Morphology Dependent Reactivity of CsO x Nanostructures on Au(111): Binding and Hydrogenation of CO 2 to HCOOH.

Cesium oxide (CsO x ) nanostructures grown on Au(111) behave as active centers for the CO 2 binding and hydrogenation reactions. The morphology and reactivity of these CsO x systems were investigated as a function of alkali coverage using scanning tunneling microscopy (STM), ambient pressure X-ray photoelectron spectroscopy (AP-XPS), and density functional theory (DFT) calculations. STM results show that initially (0.05-0.10 ML) cesium oxide clusters (Cs 2 O 2 ) grow at the elbow sites of the herringbone of Au(111), subsequently transforming into two-dimensional islands with increasing cesium coverage (>0.15 ML).

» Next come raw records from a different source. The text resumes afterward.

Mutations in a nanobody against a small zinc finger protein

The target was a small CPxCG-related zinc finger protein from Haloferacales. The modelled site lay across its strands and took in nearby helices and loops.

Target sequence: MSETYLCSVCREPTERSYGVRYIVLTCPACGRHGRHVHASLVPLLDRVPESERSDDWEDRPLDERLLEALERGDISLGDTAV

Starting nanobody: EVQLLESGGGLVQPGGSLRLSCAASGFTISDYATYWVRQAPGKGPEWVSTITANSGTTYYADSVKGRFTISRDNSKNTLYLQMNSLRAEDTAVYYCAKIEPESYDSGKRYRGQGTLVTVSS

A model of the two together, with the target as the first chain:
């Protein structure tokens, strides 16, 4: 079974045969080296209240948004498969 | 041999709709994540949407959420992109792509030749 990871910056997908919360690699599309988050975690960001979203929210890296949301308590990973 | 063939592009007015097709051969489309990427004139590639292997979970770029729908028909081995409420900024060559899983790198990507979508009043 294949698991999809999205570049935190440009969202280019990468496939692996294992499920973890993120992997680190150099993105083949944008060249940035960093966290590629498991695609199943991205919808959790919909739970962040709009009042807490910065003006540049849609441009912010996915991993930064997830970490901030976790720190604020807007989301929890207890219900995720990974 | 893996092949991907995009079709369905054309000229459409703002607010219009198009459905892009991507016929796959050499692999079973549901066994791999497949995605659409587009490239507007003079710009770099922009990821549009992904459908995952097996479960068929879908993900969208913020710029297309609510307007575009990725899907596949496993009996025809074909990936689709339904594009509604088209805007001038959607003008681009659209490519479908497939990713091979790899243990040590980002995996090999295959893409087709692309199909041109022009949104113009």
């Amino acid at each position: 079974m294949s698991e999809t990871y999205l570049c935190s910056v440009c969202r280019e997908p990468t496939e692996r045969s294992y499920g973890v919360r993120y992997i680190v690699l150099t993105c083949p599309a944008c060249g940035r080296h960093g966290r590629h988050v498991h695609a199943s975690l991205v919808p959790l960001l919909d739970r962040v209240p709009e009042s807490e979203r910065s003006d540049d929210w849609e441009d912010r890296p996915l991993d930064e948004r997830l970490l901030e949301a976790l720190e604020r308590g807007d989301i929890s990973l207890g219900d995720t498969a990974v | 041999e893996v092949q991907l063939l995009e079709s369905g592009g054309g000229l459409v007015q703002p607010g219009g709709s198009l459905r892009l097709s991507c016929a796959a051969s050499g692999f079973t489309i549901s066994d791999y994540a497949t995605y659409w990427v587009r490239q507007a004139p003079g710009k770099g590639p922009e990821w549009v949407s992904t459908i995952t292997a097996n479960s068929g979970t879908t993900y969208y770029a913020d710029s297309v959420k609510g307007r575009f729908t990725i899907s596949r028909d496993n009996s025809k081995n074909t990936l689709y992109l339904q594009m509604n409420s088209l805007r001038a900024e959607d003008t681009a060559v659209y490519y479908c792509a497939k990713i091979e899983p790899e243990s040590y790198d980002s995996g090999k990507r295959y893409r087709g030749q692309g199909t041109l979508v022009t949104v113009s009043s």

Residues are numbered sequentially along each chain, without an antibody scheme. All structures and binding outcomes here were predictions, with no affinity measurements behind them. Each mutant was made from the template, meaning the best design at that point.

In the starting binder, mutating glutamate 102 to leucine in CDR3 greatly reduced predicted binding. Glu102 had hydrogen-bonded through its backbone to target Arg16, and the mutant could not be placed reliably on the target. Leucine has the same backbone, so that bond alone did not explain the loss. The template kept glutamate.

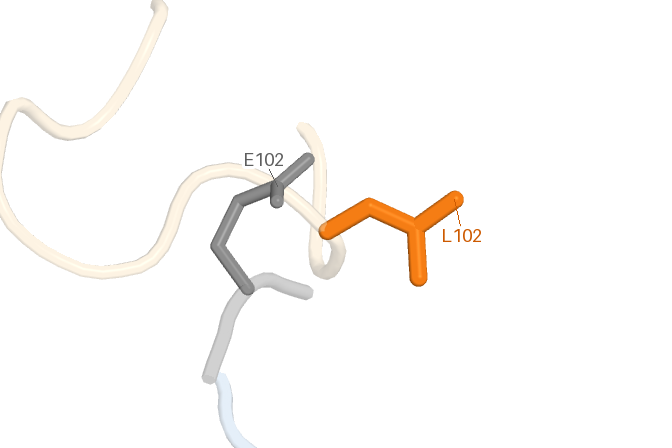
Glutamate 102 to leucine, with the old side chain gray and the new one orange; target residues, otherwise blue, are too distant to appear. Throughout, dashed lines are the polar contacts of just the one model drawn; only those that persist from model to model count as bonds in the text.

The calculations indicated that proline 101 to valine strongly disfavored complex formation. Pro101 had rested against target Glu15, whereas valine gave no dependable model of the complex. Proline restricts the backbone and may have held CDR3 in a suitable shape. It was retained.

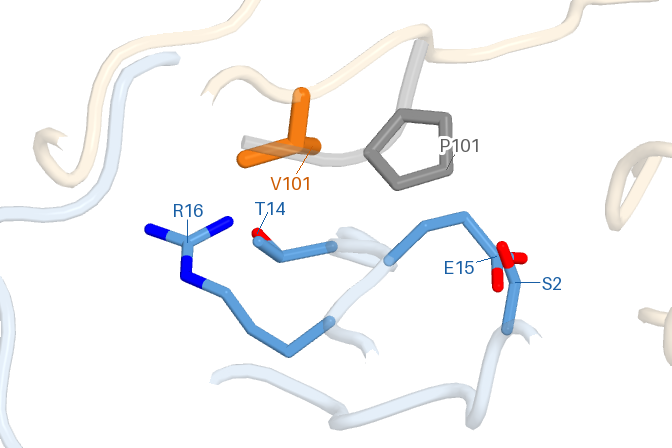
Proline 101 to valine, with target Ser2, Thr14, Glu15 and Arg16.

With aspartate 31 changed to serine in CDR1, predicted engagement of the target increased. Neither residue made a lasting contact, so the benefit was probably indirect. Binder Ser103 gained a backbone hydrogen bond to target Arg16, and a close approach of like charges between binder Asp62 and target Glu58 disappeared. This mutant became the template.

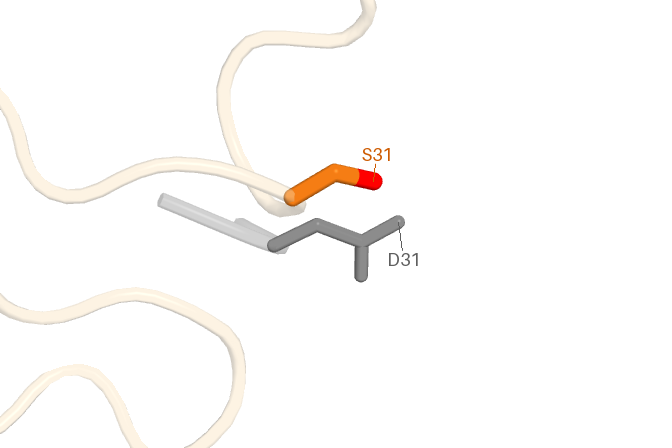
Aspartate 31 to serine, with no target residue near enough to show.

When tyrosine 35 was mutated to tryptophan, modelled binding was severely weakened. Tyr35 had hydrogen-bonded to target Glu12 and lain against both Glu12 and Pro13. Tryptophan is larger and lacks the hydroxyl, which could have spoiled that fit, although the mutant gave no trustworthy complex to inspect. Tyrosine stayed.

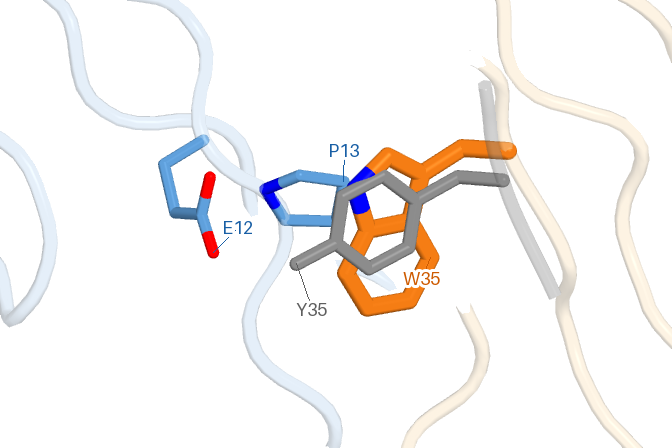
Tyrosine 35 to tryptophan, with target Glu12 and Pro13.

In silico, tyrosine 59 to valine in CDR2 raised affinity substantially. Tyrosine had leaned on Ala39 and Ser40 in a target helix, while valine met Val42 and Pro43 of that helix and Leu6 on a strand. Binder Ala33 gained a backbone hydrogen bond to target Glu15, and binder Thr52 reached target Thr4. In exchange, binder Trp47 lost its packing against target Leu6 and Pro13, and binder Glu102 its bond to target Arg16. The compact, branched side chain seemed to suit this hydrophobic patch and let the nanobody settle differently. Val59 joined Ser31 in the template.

XPS measurements reveal the presence of suboxidic (Cs y O; y ≥ 2) species for the island structures. The higher coverages of cesium oxide nanostructures contain a lower O/Cs ratio, resulting in a stronger binding of CO 2 . Moreover, the O atoms in the Cs y O structure undergo a rearrangement upon the adsorption of CO 2 which is a reversible phenomenon. Under CO 2 hydrogenation conditions, the small Cs 2 O 2 clusters are hydroxylated, thereby preventing the adsorption of CO 2 . However, the hydroxylation of the higher coverages of Cs y O did not prevent CO 2 adsorption, and adsorbed CO 2 transformed to HCOO species that eventually yield HCOOH. DFT calculations further confirm that the dissociated H 2 attacks the C in the adsorbate to produce formate, which is both thermodynamically and kinetically favored during the CO 2 reaction with hydroxylated Cs y O. These results demonstrate that cesium oxide by itself is an excellent catalyst for CO 2 hydrogenation that could produce formate, an important intermediate for the generation of value-added species. The role of the alkali oxide nanostructures as active centers, not merely as promoters, may have broad implications, wherein the alkali oxides can be considered in the design of materials tuned for specific applications in heterogeneous catalysis.